The purpose of this study was to examine heart rate variability (HRV) at rest, and during submaximal (100 bpm) and maximal exercise in collegiate distance runners. We predicted there would be less HRV during exercise. Eight collegiate runners (19–22 yrs) were recruited for participation. The participants were equipped with a standard Lead II EKG to record HRV at rest. The participants then performed an incremental VO(2max) test while running on a treadmill. EKG was recorded throughout the exercise test and HRV was later calculated during the submaximal and maximal exercise. To assess HRV the standard deviation of R-R intervals (SDNN) was calculated at rest and during submaximal and maximal exercise. A one-way ANOVA was used to determine HRV differences between these three states. The average R-R interval was 0.961 ± 0.155 s (64 bpm), 0.413 ± 0.018 s (146 bpm), and 0.321 ± 0.008 s (187 bpm) for rest, submaximal, and maximal exercise, respectively. There were significant differences in SDNN from rest to submaximal (0.108 ± 0.055 to 0.008 ± 0.002 s, p < 0.05), and from rest to maximal exercise (0.108 ± 0.055 to 0.006 ± 0.002 s, p < 0.05).

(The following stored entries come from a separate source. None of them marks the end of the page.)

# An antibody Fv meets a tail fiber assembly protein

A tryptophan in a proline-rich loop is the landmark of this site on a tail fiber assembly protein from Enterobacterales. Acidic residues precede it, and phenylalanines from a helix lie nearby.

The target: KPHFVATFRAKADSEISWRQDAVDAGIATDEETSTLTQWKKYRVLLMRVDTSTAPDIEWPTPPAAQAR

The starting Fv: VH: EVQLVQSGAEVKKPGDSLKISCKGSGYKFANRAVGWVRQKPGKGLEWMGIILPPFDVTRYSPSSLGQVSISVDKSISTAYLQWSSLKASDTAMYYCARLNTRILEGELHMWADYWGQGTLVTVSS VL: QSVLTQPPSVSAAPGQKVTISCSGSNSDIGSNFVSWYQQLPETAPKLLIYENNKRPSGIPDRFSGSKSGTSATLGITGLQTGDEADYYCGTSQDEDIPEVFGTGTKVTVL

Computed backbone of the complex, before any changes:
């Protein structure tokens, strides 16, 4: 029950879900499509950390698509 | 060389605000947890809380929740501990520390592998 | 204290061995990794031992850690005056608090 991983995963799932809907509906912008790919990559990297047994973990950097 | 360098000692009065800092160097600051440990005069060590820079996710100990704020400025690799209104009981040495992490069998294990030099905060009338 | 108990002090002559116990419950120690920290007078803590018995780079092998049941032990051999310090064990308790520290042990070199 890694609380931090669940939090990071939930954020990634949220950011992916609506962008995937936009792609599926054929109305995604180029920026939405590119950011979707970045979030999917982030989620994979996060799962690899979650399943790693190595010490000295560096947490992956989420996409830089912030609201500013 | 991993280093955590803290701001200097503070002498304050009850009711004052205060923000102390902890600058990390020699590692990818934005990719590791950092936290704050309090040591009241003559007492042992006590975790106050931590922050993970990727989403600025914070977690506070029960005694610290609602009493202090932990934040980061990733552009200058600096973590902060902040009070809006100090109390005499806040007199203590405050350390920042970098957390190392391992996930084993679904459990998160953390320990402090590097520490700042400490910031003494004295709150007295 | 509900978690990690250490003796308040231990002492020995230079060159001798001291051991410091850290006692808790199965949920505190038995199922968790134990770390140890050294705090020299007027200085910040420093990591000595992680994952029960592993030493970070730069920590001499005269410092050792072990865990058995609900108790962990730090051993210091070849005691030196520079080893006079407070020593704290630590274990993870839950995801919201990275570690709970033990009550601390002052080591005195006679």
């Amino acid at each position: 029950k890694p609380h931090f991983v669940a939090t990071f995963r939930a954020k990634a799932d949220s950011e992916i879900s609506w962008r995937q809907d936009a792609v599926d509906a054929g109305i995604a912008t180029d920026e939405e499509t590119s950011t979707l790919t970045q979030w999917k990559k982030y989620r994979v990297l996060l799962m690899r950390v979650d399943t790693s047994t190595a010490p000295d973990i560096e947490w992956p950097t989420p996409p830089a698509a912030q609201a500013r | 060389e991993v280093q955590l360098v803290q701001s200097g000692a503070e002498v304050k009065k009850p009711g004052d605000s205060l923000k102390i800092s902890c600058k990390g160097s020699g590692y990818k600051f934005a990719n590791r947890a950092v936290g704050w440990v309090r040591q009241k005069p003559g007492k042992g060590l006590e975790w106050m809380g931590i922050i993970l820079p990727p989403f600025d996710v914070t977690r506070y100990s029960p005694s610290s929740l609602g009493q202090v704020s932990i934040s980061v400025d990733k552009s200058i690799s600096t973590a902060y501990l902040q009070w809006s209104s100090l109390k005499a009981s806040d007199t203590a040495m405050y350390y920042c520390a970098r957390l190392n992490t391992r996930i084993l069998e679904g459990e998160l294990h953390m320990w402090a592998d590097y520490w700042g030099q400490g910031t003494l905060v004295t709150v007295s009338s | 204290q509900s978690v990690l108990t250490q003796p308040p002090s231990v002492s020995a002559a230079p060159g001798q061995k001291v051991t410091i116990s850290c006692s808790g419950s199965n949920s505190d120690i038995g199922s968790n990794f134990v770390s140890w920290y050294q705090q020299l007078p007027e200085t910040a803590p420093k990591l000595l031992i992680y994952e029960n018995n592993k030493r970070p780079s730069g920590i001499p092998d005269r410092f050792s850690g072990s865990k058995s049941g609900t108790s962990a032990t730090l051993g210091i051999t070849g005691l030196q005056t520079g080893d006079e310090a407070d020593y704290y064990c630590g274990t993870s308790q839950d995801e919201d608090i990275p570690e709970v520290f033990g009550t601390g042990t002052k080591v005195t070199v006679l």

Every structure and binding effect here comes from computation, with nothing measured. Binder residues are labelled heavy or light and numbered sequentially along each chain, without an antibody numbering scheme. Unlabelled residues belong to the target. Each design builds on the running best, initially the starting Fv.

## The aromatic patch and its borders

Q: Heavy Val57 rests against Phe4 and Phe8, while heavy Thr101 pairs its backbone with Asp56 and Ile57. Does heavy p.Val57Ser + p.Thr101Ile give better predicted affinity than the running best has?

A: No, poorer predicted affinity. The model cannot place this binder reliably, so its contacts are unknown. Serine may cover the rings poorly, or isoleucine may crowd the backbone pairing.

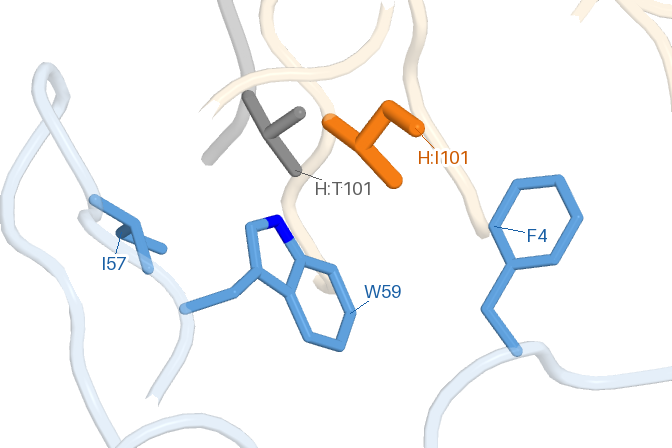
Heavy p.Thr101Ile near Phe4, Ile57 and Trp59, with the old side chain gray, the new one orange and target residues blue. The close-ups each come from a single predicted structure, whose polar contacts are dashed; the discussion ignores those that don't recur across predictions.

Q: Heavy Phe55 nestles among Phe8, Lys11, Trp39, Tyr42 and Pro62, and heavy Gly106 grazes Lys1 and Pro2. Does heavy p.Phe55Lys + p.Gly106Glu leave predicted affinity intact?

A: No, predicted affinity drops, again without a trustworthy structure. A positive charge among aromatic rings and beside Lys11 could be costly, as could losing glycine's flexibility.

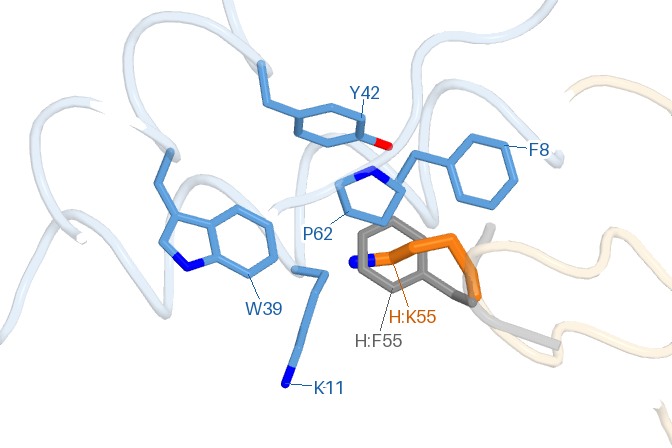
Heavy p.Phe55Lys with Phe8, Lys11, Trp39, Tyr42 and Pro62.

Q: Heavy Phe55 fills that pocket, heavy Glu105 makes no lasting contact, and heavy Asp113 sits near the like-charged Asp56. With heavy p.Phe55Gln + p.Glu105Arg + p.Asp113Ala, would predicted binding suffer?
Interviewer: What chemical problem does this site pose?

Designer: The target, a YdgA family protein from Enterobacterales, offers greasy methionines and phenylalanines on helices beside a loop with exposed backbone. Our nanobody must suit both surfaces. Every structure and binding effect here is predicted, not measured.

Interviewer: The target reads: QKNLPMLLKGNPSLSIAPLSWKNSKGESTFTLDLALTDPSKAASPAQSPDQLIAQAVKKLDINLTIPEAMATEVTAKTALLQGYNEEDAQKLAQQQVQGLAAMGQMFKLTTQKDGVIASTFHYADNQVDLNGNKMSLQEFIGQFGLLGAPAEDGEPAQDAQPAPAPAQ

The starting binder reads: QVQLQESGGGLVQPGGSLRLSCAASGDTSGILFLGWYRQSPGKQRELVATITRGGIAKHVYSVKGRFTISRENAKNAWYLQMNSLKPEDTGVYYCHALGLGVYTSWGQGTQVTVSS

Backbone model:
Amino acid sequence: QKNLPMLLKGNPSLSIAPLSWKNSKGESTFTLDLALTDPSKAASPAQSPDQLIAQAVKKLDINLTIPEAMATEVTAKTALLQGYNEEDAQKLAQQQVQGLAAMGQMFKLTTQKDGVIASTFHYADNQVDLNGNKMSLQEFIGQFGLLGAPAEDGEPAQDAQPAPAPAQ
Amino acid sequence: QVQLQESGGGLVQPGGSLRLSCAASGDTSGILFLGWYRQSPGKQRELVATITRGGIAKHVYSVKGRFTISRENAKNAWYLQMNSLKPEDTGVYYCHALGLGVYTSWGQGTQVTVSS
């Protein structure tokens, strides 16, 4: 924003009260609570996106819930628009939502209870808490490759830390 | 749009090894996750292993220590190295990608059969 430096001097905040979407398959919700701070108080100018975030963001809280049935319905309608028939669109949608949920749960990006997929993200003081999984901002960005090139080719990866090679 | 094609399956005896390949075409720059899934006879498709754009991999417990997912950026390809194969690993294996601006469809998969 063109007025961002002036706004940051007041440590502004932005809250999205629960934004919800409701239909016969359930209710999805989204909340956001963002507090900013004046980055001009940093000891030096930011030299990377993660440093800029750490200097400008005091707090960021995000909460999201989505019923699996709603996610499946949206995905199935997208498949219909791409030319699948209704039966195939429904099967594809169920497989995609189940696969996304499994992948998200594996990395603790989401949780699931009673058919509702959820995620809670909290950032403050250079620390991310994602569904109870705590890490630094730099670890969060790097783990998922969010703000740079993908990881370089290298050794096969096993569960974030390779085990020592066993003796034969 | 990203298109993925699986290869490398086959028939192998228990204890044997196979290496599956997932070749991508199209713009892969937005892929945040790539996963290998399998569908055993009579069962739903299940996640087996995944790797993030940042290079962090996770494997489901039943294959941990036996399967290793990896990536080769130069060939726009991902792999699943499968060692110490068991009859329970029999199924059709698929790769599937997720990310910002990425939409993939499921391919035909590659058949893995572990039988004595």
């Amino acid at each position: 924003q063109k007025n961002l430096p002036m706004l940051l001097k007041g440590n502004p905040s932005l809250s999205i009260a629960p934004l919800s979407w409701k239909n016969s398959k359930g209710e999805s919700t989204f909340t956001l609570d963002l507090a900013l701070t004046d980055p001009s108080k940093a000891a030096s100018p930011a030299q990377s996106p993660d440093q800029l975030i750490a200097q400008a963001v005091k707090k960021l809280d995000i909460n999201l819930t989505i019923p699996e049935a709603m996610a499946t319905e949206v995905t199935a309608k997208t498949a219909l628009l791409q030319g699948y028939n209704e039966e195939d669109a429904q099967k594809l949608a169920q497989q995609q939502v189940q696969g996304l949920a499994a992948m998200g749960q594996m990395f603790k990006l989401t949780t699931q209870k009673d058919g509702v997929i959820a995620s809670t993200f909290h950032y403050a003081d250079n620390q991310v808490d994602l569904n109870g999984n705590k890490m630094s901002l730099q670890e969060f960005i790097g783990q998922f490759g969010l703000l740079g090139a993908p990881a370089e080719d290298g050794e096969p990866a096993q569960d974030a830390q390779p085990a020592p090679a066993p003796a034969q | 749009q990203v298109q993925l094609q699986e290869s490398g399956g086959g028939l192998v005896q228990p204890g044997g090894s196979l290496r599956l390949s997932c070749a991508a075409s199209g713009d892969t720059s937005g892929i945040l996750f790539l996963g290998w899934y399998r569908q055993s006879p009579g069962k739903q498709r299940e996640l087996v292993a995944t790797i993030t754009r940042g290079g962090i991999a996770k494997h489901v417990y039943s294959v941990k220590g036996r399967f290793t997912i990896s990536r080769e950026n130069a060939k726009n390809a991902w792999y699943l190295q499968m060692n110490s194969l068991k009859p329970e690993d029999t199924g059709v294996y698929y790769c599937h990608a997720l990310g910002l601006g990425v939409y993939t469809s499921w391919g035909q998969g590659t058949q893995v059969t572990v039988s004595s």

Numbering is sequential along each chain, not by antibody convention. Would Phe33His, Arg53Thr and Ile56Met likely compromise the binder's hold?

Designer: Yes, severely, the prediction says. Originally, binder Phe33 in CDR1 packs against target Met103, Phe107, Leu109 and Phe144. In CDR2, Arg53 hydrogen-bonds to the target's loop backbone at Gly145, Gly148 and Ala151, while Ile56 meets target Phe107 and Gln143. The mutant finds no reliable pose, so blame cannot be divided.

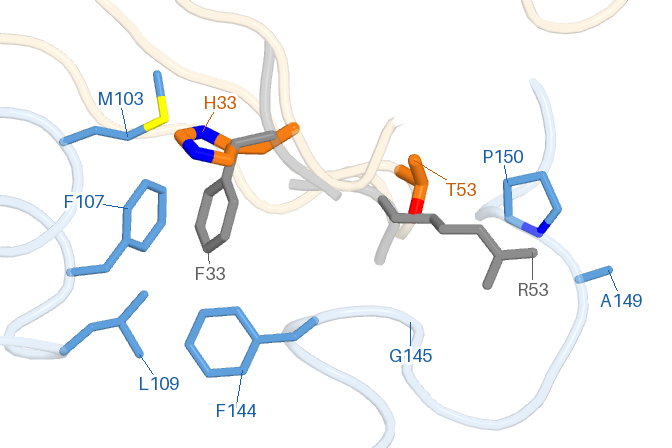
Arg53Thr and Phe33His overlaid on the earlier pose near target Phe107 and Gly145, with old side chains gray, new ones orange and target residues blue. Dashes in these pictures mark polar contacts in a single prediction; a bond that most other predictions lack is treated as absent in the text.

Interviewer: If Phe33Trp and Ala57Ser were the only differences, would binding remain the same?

When comparing HRV between the resting and exercise states it seems that the parasympathetic nervous system (PNS) influence at rest contributes to greater HRV, whereas the sympathetic nervous system (SNS) influence during both submaximal and maximal exercise corresponds to a reduced HRV. These effects may be related to the enhanced automaticity effects of norepinephrine acting on its B(1) receptor sites in the heart.